Cellular inorganic carbon fluxes in Trichodesmium: a combined approach using measurements and modelling

To predict effects of climate change on phytoplankton, it is crucial to understand how their mechanisms for carbon acquisition respond to environmental conditions. Aiming to shed light on the responses of extra- and intracellular inorganic C (C(i)) fluxes, the cyanobacterium Trichodesmium erythraeum IMS101 was grown with different nitrogen sources (N(2) vs NO(3) (–)) and pCO(2) levels (380 vs 1400 µatm). Cellular C(i) fluxes were assessed by combining membrane inlet mass spectrometry (MIMS), (13)C fractionation measurements, and modelling.
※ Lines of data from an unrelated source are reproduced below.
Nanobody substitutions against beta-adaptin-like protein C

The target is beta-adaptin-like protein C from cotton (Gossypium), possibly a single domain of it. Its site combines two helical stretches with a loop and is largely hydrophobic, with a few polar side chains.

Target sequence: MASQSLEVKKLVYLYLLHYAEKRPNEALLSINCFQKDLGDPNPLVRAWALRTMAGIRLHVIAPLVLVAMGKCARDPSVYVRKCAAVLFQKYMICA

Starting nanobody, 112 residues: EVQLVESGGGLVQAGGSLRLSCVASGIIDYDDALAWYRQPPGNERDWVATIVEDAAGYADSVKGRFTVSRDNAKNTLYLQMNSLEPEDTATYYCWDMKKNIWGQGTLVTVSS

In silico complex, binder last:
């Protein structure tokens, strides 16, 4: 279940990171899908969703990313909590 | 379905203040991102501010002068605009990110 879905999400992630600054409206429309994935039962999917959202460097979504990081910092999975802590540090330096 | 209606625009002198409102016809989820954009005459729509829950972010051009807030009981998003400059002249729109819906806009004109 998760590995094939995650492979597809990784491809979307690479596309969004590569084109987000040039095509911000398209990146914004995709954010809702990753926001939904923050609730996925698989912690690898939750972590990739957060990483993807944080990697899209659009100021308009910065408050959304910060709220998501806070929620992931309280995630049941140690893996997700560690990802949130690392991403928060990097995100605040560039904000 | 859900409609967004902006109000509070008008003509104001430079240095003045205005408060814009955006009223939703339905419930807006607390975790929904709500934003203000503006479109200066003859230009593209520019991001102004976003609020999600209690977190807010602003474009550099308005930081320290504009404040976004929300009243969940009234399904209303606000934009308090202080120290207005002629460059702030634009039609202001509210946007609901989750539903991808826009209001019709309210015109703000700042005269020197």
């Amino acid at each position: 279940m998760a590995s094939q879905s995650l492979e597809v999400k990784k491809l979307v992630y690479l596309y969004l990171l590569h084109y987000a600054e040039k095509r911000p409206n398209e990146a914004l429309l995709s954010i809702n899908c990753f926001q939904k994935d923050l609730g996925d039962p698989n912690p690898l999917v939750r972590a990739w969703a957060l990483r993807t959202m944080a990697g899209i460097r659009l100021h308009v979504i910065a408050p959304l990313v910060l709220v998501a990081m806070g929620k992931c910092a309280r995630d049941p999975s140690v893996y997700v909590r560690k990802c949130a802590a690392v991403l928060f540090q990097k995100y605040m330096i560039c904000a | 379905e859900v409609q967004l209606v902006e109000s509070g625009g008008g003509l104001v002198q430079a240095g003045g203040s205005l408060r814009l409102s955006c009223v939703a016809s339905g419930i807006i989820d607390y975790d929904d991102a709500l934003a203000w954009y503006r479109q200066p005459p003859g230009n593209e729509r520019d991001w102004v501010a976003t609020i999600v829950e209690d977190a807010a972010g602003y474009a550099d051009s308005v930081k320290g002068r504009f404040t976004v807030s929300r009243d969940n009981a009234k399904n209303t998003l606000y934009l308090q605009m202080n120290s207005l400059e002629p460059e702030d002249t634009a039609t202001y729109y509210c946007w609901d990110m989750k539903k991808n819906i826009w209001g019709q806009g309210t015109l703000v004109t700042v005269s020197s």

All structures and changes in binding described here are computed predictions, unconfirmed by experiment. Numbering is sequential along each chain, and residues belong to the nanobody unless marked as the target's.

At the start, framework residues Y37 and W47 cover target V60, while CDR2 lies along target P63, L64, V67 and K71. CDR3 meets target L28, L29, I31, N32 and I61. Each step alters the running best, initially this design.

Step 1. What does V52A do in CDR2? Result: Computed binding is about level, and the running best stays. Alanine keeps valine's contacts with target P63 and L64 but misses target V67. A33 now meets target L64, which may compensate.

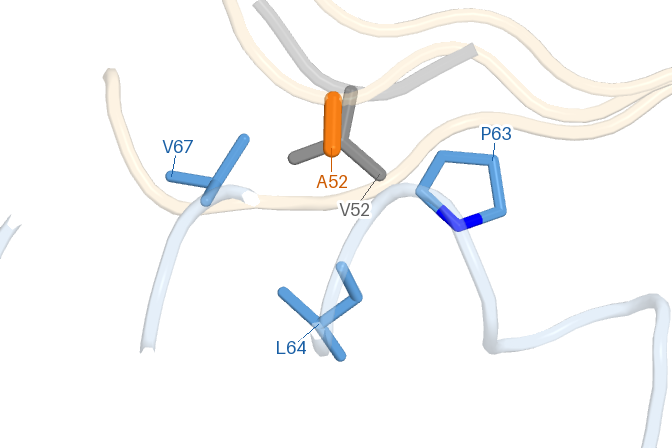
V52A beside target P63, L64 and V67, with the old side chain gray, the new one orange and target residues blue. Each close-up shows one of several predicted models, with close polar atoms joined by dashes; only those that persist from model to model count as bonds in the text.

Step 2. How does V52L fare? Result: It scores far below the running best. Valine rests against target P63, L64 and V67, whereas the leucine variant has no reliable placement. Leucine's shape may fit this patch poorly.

Aside from a significant decrease in C(i) affinity at elevated pCO(2) and changes in CO(2) efflux with different N sources, extracellular C(i) fluxes estimated by MIMS were largely unaffected by the treatments. (13)C fractionation during biomass production, however, increased with pCO(2), irrespective of the N source. Strong discrepancies were observed in CO(2) leakage estimates obtained by MIMS and a (13)C-based approach, which further increased under elevated pCO(2). These offsets could be explained by applying a model that comprises extracellular CO(2) and HCO(3) (–) fluxes as well as internal C(i) cycling around the carboxysome via the CO(2) uptake facilitator NDH-1(4). Assuming unidirectional, kinetic fractionation between CO(2) and HCO(3) (–) in the cytosol or enzymatic fractionation by NDH-1(4), both significantly improved the comparability of leakage estimates. Our results highlight the importance of internal C(i) cycling for (13)C composition as well as cellular energy budgets of Trichodesmium, which ought to be considered in process studies on climate change effects.